Problem details
In the entries that follow, find the line containing "The target was", then output exactly every line from the first through that one.

The records
════════
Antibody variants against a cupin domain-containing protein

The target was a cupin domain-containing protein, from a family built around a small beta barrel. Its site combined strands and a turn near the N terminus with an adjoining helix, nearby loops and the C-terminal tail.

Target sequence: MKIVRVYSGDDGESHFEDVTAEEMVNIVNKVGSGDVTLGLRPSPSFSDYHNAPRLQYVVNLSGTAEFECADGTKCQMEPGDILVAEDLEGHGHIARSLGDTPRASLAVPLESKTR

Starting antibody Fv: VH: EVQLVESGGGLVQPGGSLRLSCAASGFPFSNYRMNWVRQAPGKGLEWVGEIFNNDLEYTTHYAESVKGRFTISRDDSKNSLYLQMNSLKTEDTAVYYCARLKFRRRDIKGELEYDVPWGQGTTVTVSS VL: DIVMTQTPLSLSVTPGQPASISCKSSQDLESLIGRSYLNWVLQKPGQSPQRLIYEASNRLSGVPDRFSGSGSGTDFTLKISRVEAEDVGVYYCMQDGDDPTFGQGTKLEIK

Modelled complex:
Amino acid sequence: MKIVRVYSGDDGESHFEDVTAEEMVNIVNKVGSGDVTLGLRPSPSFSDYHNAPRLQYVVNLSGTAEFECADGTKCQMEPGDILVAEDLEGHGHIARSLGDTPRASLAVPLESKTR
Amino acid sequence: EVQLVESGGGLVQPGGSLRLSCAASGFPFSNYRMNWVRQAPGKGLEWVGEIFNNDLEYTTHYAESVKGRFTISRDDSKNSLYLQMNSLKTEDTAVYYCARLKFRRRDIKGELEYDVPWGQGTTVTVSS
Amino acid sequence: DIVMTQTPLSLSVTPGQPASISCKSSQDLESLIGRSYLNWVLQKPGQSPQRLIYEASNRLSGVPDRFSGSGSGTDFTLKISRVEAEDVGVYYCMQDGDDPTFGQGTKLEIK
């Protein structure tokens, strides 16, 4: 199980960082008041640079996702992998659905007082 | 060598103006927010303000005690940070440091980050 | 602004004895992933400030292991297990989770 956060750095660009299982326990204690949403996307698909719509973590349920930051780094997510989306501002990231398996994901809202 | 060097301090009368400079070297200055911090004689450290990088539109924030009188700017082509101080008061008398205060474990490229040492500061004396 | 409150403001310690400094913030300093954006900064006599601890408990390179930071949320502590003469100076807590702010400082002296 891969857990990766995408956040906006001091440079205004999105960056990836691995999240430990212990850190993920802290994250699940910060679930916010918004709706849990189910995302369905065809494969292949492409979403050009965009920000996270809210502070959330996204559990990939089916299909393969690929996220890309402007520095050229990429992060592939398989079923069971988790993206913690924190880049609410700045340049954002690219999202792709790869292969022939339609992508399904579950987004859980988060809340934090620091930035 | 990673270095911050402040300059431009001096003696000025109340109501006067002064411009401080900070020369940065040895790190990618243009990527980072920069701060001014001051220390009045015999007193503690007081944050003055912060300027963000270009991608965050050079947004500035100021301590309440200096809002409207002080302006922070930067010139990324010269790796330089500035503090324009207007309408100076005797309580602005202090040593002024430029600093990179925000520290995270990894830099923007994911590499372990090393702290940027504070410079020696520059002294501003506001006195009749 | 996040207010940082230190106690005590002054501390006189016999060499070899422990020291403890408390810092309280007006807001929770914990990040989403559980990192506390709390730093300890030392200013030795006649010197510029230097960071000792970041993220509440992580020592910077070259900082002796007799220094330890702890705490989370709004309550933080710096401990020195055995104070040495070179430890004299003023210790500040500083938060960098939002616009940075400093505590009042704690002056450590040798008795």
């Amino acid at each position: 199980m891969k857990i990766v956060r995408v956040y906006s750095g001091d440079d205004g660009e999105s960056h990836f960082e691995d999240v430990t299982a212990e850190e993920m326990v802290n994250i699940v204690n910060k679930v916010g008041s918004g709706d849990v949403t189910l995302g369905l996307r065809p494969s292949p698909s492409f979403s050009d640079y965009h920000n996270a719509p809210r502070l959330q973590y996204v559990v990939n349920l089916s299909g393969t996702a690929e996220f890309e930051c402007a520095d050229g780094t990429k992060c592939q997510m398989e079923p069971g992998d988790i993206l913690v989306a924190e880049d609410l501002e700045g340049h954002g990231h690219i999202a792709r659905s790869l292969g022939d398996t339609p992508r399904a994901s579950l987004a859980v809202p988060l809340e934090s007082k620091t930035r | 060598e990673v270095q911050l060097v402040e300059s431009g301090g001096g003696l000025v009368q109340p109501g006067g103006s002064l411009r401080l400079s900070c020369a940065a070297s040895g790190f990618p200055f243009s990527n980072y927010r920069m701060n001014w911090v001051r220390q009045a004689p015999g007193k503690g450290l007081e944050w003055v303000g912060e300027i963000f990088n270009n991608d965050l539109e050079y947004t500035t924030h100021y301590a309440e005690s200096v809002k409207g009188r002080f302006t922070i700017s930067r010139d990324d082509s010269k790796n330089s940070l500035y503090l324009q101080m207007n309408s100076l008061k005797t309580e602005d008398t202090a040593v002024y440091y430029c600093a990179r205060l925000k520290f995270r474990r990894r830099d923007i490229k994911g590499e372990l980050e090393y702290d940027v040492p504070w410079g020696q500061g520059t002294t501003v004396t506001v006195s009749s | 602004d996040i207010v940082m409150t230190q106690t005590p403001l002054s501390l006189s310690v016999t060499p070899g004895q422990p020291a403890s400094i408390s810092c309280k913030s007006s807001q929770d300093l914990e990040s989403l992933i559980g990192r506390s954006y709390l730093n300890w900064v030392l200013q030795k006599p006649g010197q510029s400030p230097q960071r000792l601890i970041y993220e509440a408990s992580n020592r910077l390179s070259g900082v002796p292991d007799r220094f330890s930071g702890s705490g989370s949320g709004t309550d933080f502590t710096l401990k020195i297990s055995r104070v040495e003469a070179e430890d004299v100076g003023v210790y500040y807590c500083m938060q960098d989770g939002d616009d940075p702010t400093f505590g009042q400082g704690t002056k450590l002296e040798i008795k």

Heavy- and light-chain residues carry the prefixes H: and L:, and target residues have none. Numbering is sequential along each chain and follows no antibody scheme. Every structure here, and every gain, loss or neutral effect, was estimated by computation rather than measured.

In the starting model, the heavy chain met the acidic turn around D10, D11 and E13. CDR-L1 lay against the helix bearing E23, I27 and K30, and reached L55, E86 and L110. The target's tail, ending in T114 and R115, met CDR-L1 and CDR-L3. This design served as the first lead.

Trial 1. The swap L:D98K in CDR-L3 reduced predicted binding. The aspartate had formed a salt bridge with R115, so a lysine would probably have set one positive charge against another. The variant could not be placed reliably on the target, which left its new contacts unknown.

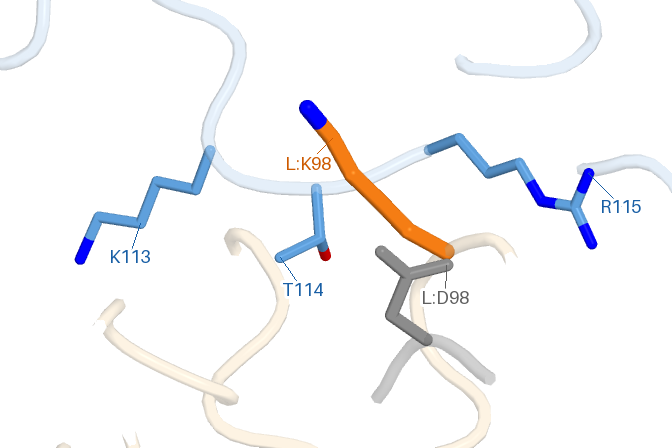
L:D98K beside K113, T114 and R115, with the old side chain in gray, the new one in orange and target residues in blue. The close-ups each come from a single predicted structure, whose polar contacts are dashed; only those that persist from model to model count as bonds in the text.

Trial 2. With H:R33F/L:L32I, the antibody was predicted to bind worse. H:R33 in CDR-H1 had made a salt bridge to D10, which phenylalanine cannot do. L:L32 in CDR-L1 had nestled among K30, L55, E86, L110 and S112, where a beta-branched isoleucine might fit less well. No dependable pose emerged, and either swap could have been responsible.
════════
Reply to the exercise
Antibody variants against a cupin domain-containing protein

The target was a cupin domain-containing protein, from a family built around a small beta barrel. Its site combined strands and a turn near the N terminus with an adjoining helix, nearby loops and the C-terminal tail.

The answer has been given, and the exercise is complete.